El-Sawy, on the other hand, does not have the most informative headlines. This is one of his blog’s weaknesses. He tends to post his location, and the day he is there, in his titles. For example, he has a blog post called, “In Hue….Day Two.”

Caplin tends to keep his blog posts at about 350 words. This is a perfect length, because it is short enough to keep interest, and long enough to be informative.

El-Sawy keeps his posts pretty short, at about 200 words. What he says, though, is very interesting. He really paints the story of his day. Something else that I feel makes this length okay, are his photos. They are so beautiful and interesting, that they tell the stories themselves.

Both photojournalist’s blogs link to other blogs and stories. This is great, because it lets the reader further read into a topic or story. Both blogs do this in different ways. Caplin tends to link to other articles or blogs from within his articles. This is good, because it lets the reader research different topics as they come up. El-Sawy does not link within his articles.

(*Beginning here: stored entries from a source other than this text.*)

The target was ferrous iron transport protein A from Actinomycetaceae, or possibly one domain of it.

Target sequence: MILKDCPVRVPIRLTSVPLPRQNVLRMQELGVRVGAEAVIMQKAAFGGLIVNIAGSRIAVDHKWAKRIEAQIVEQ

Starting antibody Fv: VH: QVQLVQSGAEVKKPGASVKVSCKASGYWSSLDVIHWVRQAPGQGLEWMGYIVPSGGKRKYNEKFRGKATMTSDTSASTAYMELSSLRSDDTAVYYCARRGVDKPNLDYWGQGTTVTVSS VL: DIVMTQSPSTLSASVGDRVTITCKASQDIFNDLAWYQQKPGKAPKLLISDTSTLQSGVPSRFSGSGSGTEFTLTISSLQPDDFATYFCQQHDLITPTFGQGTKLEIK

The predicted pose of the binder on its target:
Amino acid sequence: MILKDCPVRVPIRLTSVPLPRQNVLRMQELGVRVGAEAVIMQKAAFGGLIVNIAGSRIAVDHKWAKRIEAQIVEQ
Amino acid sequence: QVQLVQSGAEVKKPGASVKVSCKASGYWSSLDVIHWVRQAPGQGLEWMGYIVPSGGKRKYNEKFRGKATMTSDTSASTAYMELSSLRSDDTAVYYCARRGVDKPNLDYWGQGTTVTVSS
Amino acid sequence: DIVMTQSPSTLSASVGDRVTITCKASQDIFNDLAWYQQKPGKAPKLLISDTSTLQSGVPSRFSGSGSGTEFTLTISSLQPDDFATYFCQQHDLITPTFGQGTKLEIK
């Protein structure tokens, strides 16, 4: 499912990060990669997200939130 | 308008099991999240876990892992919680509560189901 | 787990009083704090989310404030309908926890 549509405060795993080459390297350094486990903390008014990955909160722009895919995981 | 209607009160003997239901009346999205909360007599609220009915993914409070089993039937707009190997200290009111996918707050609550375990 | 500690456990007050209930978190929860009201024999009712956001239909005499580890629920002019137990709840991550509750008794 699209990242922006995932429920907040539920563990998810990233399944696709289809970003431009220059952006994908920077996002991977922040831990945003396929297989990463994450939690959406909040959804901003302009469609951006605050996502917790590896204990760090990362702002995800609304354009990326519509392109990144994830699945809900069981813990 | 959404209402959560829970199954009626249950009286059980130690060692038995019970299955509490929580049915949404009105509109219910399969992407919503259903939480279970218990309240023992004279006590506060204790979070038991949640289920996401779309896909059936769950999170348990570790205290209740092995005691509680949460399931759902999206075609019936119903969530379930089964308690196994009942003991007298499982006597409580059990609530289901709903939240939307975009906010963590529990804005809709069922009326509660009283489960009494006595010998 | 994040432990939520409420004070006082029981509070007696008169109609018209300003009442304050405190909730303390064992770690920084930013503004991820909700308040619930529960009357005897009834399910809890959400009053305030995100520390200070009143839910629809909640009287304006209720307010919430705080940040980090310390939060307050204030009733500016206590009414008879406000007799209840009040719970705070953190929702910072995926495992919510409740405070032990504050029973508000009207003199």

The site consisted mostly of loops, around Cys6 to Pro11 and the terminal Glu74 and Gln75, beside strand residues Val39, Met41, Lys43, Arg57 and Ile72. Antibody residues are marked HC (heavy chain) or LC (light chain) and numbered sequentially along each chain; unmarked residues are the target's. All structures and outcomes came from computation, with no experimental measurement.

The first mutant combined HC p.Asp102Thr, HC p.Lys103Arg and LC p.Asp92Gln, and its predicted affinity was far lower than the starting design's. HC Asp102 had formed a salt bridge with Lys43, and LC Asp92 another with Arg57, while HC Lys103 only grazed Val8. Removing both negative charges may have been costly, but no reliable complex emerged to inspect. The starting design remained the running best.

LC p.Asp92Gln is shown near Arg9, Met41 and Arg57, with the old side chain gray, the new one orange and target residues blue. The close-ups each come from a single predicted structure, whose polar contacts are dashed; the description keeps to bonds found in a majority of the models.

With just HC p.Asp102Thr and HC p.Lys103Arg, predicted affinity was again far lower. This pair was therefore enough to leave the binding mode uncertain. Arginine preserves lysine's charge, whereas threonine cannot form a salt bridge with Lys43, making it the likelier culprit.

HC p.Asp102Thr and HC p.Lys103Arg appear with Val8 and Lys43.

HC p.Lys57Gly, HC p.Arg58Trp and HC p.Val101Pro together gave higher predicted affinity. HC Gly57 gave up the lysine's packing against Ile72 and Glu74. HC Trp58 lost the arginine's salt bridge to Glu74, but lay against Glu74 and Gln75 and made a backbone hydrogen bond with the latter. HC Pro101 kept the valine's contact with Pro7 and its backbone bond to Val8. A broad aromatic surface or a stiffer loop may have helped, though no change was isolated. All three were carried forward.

Instead, he has a panel on the right side, which lists different blogs and websites.

An important part of a successful blog is the comments. When a writer receives critiques or compliments on their blog, it can further progress said blog.

Caplin’s blog allows Facebook comments, while El-Sawy’s does not allow any. While El-Sawy does not allow comments, he does not seem to comment on other blogs either. Caplin, on the other hand, does not reply to comments often. The only time I saw him reply, was to someone who did not agree with the Elmo post.


Both blogs are still active. El-Sawy posts more often than Caplin, at about once a day. Caplin only posts about once a month. What he does post, is very interesting. Something else I have noticed, is that Caplin’s Twitter is updated several times a day, with feature photos.

These are both great blogs. I would love to have something similar one day. The biggest thing I would do differently is the way comments are monitored. I would not only allow comments, but try to reply as often as I could.

Something I would like to leave you with, is a post by El-Sawy. The first photo on that post is stunning to me. If you have a chance, check out some of the photos on his blog. They can take you on an amazing adventure.


One response to “Into the Minds of Photojournalists: Robert Caplin vs Tewfic El-Sawy

  1. missannie says:

    I like how you tell the stories to the photojournalists’ different stories, however, I wanted to see the picture myself to know what you are talking about. You could probably add some of the photos to your text with a photo credit underneath it. I checked out the two photo blogs and they are pretty amazing!